Elfyn Evans défend sa place de leader au championnat du monde
Si Evans a réussi à défendre sa place de leader au championnat du monde, son avance, autrefois confortable (20 points d’avance sur Katsuta), s’est désormais réduite à sept maigres points. Martins Sesks, au volant de la Ford M-Sport, s’est assuré la huitième place.
Avant la toute dernière spéciale, Hyundai avait décidé, pour des raisons tactiques, de retirer la voiture de Dani Sordo de la course. Sesks lui-même avait été ralenti auparavant par des problèmes techniques, qui lui avaient en outre valu une pénalité de 3 min 10 s pour avoir quitté le parc d’assistance trop tard samedi.
Jon Armstrong (M-Sport) a créé l’une des plus grandes surprises du week-end.
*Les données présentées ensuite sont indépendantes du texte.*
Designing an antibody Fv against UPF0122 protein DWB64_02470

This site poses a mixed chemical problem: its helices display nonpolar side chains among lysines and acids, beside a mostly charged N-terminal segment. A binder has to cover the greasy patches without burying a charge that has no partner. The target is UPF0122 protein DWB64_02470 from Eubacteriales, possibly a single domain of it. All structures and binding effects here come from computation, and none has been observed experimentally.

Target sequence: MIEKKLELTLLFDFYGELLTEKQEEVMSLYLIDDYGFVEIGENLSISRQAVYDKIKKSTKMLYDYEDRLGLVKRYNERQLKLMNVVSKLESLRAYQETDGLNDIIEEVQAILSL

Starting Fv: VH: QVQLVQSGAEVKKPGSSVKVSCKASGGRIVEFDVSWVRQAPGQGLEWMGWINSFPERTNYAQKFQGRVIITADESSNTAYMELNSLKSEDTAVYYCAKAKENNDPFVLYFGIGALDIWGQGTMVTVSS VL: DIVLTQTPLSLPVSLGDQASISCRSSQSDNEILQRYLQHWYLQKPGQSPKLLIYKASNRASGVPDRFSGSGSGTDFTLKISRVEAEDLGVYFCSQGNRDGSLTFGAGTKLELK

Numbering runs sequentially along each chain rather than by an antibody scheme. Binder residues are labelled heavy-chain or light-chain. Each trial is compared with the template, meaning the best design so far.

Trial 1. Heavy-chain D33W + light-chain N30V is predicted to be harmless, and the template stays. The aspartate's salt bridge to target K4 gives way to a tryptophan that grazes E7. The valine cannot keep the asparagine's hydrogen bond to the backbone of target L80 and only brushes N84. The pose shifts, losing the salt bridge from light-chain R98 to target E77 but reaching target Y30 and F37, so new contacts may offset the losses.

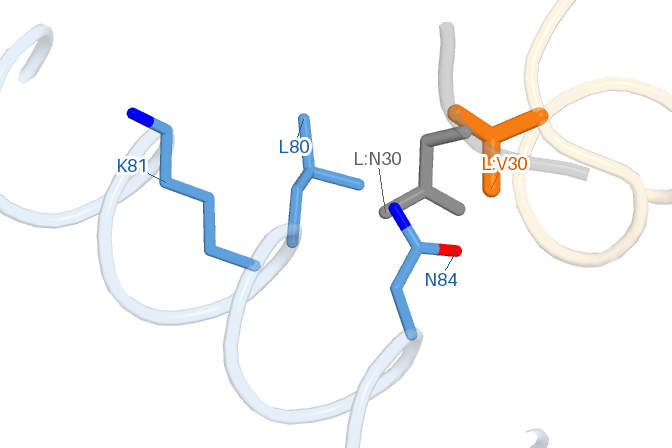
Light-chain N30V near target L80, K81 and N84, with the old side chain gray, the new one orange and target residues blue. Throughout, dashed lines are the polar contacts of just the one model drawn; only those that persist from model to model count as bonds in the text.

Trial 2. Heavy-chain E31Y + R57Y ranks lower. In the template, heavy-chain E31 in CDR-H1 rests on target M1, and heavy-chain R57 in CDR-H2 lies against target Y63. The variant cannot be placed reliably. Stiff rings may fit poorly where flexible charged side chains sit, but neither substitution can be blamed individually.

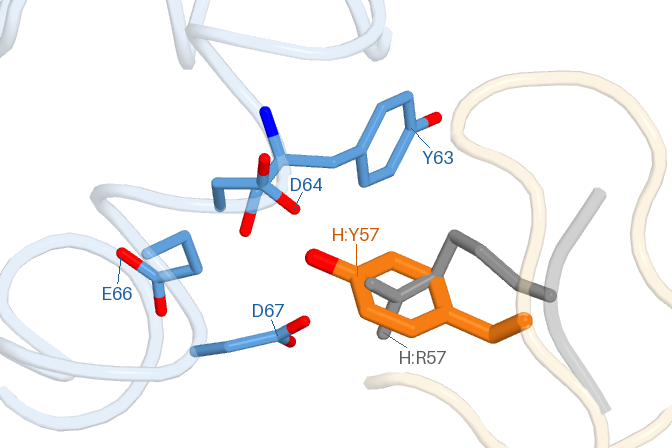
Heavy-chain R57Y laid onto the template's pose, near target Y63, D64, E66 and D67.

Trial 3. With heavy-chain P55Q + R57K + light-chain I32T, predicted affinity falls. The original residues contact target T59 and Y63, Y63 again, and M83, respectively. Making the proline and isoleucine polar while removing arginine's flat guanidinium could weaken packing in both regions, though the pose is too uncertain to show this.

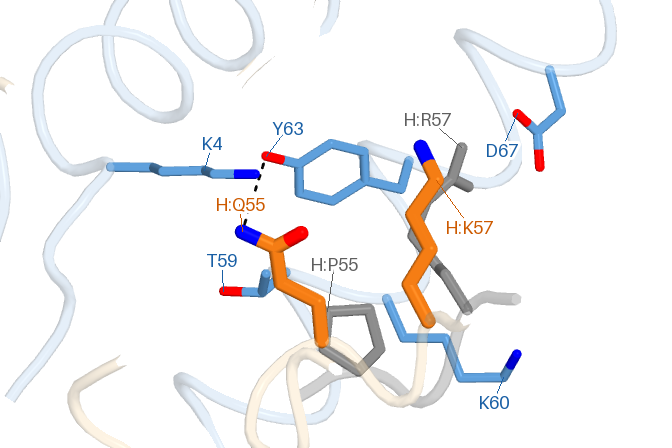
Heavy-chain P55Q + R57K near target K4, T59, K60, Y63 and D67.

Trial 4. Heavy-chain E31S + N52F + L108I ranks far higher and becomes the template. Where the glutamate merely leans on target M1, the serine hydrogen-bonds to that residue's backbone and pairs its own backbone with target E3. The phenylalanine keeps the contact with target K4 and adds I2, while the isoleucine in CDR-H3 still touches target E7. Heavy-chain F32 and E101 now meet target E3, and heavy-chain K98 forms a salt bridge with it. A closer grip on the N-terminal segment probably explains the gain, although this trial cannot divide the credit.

Vendredi, il s’est par moments illustré en occupant une sensationnelle troisième place et a même signé le premier meilleur temps WRC de sa carrière lors de la cinquième spéciale. Une panne de turbo particulièrement malvenue l’a toutefois brutalement arraché à tous ses rêves de podium vendredi après-midi.
Oliver Solberg a lui aussi vécu un rallye à oublier. Après une crevaison précoce, il n’a jamais vraiment trouvé son rythme et a fait une sortie de route spectaculaire lors de la septième spéciale. Le vainqueur du Monte-Carlo quitte la Grèce avec un maigre butin d’un seul point au « Super Sunday ».
Le top 10 est complété par Robert Virves, brillant vainqueur de la catégorie WRC2, et son coéquipier chez Toksport-Skoda, Andreas Mikkelsen. La prochaine manche du Championnat du monde des rallyes de cette année aura lieu du 16 au 19 juillet 2026 en Estonie.